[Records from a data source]

◇ ◇ ◇ ◇ ◇

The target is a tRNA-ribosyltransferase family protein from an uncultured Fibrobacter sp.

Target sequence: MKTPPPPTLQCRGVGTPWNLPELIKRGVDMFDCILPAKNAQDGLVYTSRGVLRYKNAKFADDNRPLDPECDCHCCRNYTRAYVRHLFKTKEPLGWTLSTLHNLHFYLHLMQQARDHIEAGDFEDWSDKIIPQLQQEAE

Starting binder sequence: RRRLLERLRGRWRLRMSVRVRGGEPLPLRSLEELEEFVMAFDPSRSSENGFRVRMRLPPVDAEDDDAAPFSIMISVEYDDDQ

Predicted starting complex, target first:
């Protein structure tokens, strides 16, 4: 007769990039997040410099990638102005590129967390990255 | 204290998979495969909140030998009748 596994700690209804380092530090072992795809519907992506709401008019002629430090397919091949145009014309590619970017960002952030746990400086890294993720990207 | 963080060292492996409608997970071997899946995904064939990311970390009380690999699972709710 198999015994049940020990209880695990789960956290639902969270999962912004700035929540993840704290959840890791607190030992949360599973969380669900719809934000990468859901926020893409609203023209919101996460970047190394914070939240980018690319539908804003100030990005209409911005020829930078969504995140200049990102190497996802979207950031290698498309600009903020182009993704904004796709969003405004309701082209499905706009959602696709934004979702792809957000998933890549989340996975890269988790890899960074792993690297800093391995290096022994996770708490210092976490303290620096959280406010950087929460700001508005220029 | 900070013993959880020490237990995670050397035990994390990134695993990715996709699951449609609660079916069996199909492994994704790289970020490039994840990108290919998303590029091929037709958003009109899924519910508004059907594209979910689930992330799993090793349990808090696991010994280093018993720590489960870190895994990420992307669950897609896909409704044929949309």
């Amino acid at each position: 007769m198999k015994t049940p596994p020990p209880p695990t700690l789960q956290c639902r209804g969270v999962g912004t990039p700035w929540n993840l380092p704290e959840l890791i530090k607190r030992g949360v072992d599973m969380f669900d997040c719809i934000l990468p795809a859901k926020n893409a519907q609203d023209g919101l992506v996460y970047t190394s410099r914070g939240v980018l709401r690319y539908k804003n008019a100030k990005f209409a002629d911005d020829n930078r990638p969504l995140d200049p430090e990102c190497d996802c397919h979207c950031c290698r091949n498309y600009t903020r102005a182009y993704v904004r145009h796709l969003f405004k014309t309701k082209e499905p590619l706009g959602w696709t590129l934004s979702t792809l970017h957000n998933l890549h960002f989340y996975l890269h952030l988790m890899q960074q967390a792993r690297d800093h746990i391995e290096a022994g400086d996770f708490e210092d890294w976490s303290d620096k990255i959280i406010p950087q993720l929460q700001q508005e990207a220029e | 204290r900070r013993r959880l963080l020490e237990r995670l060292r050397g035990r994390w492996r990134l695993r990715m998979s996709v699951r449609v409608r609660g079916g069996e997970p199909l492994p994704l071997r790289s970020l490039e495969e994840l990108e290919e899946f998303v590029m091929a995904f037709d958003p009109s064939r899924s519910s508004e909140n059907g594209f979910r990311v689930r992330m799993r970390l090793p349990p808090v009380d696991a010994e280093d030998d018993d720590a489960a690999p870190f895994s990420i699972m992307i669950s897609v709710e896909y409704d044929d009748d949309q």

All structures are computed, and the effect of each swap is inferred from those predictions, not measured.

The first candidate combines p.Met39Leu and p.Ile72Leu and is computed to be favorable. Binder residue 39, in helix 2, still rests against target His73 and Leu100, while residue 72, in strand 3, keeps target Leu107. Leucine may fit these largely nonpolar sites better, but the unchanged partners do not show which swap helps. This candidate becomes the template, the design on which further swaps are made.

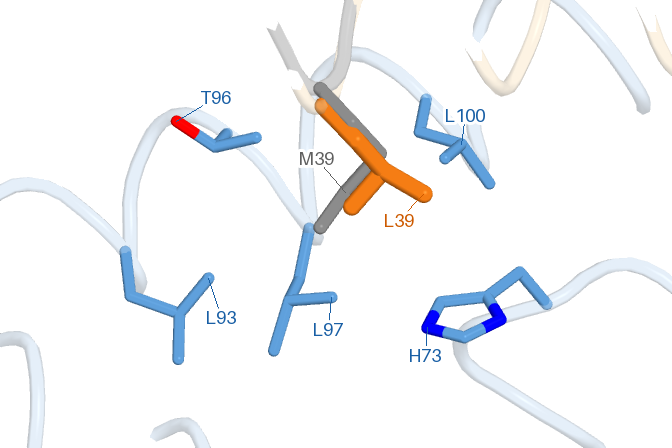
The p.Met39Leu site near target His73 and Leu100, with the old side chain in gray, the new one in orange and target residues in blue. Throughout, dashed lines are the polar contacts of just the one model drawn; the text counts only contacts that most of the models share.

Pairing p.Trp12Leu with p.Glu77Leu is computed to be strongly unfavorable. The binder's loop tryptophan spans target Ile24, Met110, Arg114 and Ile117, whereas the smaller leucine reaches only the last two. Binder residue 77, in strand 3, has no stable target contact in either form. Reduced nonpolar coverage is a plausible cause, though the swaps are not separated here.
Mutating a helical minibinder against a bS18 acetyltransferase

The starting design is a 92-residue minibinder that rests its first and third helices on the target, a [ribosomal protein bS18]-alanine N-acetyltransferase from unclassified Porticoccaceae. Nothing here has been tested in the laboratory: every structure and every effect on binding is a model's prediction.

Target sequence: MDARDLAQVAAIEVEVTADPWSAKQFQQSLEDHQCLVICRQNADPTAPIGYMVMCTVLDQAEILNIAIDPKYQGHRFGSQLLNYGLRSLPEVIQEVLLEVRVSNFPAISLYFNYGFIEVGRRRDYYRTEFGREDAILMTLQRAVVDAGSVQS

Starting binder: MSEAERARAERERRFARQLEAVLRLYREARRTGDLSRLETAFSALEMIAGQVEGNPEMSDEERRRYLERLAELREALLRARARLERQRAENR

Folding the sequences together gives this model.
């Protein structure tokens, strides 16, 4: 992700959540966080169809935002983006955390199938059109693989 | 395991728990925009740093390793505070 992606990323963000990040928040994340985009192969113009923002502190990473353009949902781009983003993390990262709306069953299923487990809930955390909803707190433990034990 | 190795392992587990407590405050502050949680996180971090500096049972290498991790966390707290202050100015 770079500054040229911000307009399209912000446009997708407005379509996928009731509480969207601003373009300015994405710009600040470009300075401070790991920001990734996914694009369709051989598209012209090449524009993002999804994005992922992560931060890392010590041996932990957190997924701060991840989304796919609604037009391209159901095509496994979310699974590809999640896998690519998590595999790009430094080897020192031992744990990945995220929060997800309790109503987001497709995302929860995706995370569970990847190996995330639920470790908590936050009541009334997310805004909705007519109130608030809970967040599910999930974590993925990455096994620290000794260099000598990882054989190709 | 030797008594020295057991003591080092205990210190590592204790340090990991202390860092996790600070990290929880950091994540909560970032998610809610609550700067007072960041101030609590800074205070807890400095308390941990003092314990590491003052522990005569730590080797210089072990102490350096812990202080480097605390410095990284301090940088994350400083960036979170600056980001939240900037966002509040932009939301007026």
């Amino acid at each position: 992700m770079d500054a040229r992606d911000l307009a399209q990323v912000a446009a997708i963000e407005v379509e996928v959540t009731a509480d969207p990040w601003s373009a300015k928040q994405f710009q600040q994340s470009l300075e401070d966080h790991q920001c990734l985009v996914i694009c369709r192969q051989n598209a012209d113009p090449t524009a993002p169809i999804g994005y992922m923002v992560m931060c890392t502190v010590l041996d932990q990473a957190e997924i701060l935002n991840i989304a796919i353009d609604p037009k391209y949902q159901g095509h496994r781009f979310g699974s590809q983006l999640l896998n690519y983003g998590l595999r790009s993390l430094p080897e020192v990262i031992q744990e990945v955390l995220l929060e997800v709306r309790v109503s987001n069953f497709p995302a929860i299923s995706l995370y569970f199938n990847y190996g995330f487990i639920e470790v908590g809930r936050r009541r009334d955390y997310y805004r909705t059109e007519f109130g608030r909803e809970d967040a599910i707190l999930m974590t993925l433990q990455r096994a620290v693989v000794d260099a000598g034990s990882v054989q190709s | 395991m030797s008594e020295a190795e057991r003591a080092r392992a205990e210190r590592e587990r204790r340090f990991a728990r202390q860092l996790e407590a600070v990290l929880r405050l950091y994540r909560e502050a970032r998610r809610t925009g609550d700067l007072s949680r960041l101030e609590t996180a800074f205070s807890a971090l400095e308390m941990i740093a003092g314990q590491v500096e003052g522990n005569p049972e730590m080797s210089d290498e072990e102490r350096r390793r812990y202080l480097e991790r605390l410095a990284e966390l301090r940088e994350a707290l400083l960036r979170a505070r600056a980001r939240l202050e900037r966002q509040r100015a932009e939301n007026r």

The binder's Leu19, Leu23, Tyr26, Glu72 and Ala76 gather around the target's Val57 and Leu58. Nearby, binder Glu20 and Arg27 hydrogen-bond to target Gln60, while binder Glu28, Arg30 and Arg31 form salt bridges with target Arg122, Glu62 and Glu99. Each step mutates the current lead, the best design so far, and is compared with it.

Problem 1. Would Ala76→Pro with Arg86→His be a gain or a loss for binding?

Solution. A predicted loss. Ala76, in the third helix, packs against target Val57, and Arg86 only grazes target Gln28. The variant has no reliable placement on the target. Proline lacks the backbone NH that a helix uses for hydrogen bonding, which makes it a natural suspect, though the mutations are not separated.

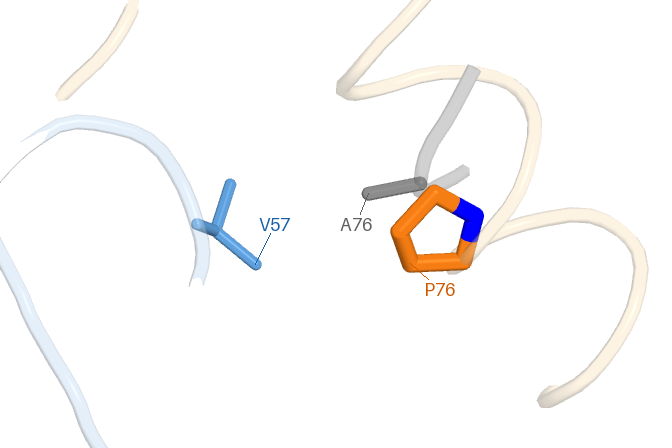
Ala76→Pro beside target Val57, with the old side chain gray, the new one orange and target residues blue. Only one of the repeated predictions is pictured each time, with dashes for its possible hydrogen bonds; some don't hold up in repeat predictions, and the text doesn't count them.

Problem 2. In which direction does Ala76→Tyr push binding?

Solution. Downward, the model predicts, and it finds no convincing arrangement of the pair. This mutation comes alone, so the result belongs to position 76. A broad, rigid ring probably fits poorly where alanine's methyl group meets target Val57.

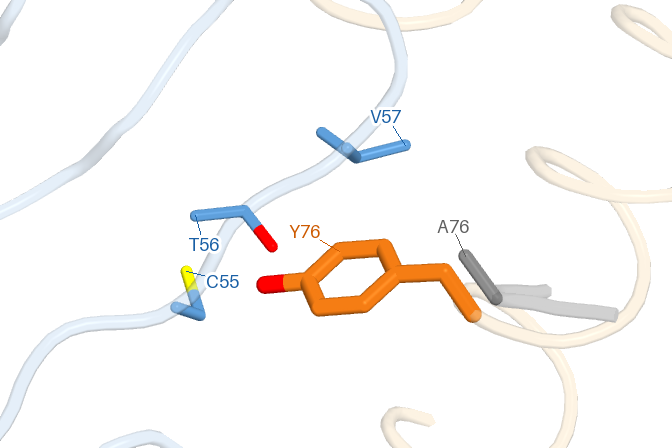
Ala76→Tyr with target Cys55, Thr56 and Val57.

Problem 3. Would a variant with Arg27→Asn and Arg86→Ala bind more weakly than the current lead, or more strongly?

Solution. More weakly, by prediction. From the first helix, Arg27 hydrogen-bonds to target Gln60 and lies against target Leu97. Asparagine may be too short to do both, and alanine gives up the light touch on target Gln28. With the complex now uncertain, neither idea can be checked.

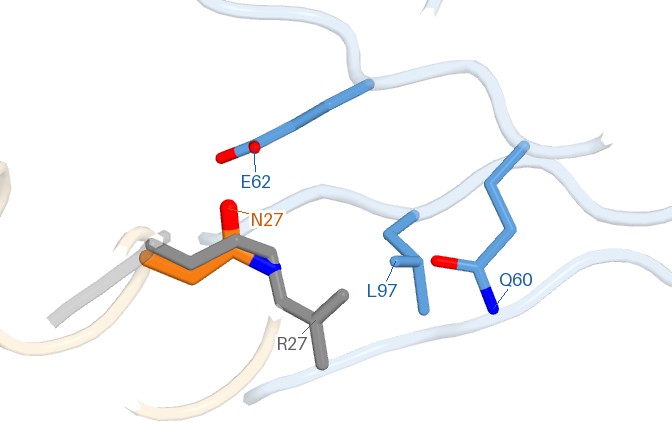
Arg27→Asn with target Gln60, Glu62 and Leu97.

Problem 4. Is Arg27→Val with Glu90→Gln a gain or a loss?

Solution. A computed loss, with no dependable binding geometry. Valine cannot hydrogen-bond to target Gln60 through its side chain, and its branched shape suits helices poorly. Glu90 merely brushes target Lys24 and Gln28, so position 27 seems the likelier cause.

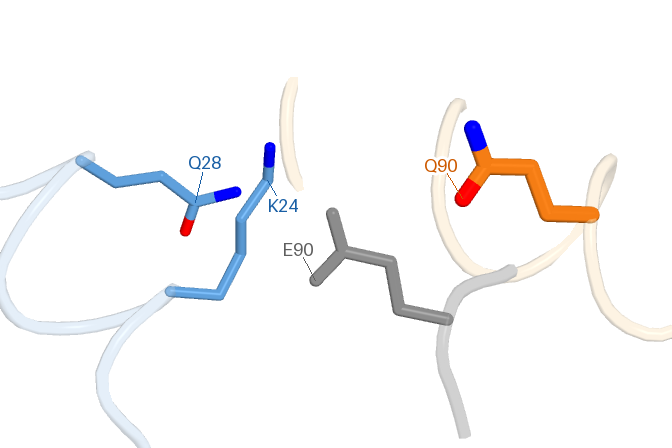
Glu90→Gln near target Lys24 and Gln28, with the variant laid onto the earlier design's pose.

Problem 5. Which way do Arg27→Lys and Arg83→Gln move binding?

◇ ◇ ◇ ◇ ◇

Using the records above, output exactly the lines from the one containing "Glu90→Gln near target" through the last line, and no others.

Glu90→Gln near target Lys24 and Gln28, with the variant laid onto the earlier design's pose.

Problem 5. Which way do Arg27→Lys and Arg83→Gln move binding?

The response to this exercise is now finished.